The budget Walker submitted to the Legislature struck the sentence "Basic to every purpose of the system is the search for truth" from the law spelling out the UW System's mission. Walker later backtracked when he came under extensive criticism for his proposal. He claimed that it was a "drafting error" despite the fact that his administration had repeatedly requested exactly that change (in writing, no less). Perhaps Walker made his "drafting error" when he was flying in a helicopter with Brian Williams.

While Walker has retreated under intense criticism from his repeal of truth-seeking in the UW mission statement, he is charging full speed ahead with his repeal of truth-seeking in the formation of environmental policy. His budget would eviscerate the Bureau of Scientific Services at the Department of Natural Resources, eliminating many of the scientists who research environmental issues.

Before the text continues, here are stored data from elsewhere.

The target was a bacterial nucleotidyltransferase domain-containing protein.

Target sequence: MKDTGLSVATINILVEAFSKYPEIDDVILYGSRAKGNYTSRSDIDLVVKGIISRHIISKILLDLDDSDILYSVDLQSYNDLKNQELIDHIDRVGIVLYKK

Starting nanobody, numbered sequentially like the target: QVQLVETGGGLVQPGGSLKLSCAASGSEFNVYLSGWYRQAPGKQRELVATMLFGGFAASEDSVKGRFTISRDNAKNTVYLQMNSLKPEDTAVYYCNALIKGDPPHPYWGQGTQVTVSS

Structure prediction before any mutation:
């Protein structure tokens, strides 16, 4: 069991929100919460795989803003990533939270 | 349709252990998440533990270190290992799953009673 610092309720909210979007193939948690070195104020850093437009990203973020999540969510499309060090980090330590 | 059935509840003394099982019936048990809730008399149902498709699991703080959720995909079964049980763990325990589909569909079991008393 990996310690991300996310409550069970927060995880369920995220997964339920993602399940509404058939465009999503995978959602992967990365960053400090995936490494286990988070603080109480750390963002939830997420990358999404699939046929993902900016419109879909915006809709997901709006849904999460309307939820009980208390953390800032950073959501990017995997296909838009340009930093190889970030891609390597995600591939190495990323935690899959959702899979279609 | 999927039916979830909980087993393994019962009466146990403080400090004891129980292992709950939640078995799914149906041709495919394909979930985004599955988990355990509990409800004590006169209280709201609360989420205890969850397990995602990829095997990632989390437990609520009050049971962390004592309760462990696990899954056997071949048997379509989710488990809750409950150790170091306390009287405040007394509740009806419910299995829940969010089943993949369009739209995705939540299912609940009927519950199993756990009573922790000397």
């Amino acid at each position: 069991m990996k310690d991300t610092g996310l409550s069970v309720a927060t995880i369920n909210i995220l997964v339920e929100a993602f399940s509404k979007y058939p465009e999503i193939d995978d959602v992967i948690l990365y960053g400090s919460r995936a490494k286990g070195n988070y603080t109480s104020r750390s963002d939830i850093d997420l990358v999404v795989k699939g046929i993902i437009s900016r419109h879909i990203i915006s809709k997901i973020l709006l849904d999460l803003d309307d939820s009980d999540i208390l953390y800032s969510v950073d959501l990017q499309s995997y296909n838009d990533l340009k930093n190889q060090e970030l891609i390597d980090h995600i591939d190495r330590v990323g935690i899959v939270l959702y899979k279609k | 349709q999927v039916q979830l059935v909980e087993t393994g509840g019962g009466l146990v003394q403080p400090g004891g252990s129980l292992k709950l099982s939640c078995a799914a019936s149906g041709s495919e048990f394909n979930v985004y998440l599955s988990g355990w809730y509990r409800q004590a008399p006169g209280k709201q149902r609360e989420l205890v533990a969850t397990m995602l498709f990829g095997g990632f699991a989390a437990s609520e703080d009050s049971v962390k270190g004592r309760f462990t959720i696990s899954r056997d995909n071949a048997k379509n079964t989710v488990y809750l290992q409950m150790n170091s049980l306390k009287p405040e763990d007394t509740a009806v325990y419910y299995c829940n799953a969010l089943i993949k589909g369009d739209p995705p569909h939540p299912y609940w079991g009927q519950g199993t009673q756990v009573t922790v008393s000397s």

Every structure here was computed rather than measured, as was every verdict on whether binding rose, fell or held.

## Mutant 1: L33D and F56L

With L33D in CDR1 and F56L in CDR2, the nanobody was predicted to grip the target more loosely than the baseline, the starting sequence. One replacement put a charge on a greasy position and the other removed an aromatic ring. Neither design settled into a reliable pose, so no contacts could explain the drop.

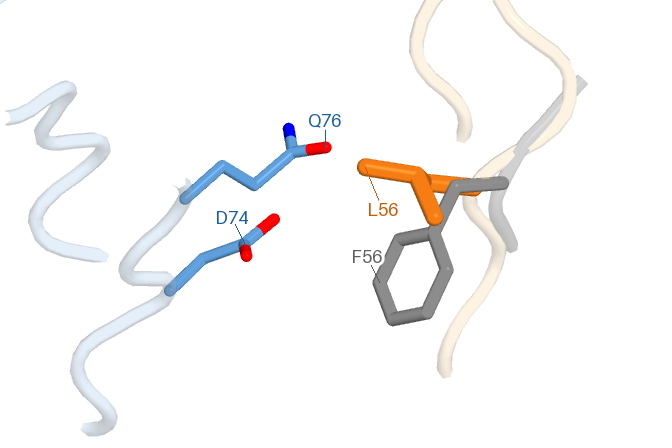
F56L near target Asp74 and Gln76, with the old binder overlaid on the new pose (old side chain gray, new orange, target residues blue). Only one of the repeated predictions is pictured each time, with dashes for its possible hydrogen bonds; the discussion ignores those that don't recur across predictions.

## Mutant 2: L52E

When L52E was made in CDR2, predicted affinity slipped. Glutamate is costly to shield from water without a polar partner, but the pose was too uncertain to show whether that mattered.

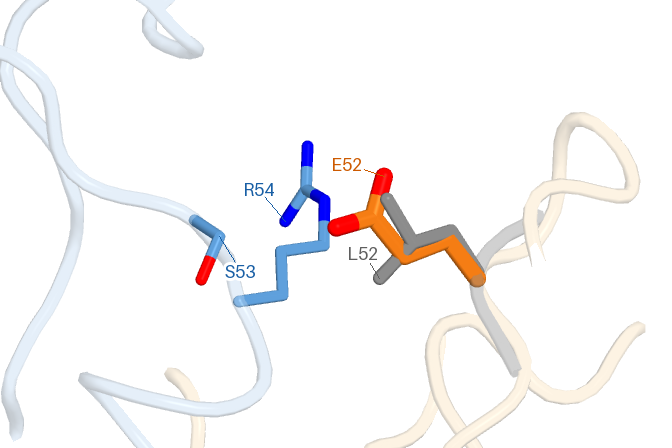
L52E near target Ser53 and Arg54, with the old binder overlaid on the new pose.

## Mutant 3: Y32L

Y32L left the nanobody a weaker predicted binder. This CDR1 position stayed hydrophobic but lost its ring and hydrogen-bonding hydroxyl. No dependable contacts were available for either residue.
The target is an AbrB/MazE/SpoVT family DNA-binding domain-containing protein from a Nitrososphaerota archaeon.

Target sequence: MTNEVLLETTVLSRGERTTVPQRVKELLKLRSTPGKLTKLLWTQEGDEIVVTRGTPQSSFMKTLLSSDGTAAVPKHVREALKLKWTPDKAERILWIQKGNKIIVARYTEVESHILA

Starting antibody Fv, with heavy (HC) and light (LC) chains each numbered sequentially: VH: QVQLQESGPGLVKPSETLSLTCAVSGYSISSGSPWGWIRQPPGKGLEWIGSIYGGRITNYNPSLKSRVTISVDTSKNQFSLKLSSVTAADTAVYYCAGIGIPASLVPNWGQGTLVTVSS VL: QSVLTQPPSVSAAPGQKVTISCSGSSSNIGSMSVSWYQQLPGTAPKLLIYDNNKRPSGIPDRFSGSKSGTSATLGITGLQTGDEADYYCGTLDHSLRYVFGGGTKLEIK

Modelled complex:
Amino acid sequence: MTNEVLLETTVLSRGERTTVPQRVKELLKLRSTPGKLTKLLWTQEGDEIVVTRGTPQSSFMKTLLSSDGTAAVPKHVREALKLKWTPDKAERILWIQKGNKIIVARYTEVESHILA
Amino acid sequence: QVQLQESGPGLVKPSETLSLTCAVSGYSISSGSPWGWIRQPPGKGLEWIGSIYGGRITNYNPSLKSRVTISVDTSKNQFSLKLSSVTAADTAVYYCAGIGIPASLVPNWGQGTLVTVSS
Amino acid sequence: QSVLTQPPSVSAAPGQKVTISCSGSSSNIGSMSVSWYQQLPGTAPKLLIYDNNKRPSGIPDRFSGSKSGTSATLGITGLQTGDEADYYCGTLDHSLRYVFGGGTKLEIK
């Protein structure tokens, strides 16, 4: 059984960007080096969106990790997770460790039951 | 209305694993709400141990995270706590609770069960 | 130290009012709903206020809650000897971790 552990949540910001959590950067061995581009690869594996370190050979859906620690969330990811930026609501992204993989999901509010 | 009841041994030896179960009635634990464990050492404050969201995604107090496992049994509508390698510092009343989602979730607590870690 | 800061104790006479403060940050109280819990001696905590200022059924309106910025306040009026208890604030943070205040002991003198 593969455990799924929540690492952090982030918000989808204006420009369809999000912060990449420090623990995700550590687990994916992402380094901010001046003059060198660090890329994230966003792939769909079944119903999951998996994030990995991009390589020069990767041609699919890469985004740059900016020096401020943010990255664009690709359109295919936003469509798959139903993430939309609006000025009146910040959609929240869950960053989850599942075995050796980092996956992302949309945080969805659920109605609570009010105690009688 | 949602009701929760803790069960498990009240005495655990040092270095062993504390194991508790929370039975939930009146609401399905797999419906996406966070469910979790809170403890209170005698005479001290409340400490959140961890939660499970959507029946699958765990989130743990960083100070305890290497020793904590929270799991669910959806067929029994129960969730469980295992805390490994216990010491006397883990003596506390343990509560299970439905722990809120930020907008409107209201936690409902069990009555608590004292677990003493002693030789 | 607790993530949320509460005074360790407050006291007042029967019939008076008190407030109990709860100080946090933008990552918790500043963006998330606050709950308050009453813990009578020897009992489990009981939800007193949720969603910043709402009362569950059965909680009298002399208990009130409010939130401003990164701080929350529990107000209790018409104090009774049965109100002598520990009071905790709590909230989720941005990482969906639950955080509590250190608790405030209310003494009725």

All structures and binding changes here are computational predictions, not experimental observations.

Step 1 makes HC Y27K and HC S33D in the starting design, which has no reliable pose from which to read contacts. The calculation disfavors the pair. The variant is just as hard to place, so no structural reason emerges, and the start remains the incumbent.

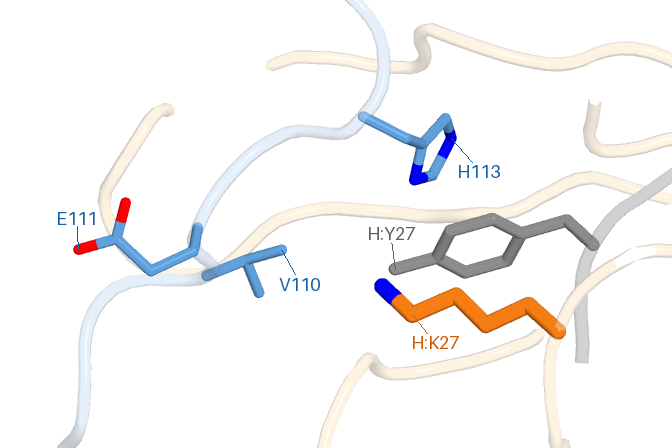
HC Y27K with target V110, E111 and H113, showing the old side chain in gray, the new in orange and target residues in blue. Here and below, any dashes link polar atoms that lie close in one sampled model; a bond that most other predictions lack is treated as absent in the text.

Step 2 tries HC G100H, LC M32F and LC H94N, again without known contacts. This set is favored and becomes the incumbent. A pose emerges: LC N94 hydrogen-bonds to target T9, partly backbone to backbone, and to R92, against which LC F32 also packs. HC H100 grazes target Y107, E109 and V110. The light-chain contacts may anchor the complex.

Who needs the facts? They can be so inconvenient.

In years past, our DNR has had a proud nationwide reputation as one of the best resource management agencies in the country. Much of that respect was earned because environmental decisions in Wisconsin were based, at least in part, on sound scientific research. George Meyer, who is highly respected for his stewardship of the agency when he was DNR secretary, calls that scientific research on outdoor issues "the guts of natural resource management."

The scientists who will be fired by Walker not only went to college — they graduated. Most of them have advanced degrees in fields such as water quality, public health, forestry and wildlife. Those scientists provide unbiased research to decision-makers. Of course, sometimes the information that emerges when scientists search for the truth conflicts with the designs of politicians and campaign contributors. That's likely what has led to the Scientific Services Bureau being put on Walker's chopping block.

The research that may well have finally put the scientists in Walker's cross hairs is their recent analysis identifying environmental problems that might be caused by the proposed massive open pit mine in the pristine Penokee Range of northern Wisconsin.

Their extensive report on the mine didn't take a position on whether the mine should be permitted. Instead, it took a scientific look at the water resources, wetlands and forests of the region and how the mine might impact them. According to press reports, "The Wisconsin Department of Natural Resources’ research bureau produced the report to brief agency regulators on what the scientific literature says about extensive testing and environmental monitoring that are typically needed to prevent serious damage from acid runoff into streams and mercury emissions into the air."

While such an analysis is part of the standard procedure for evaluating a mine application, a lobbyist for Gogebic Taconite, the out-of-state mining company seeking the permit, immediately attacked the scientists. Not irrelevant, perhaps, is the fact that the mining company had forked over a whopping $700,000 for GOP campaigns.

Who needs to make decisions about our air, water and land based on science when you can make those decisions based on which corporation has given you a big campaign check?

Spencer Black represented the 77th Assembly District for 26 years and was chair of the Natural Resources Committee. He currently serves as the vice president of the national Sierra Club and is an adjunct professor of urban and regional planning at UW-Madison.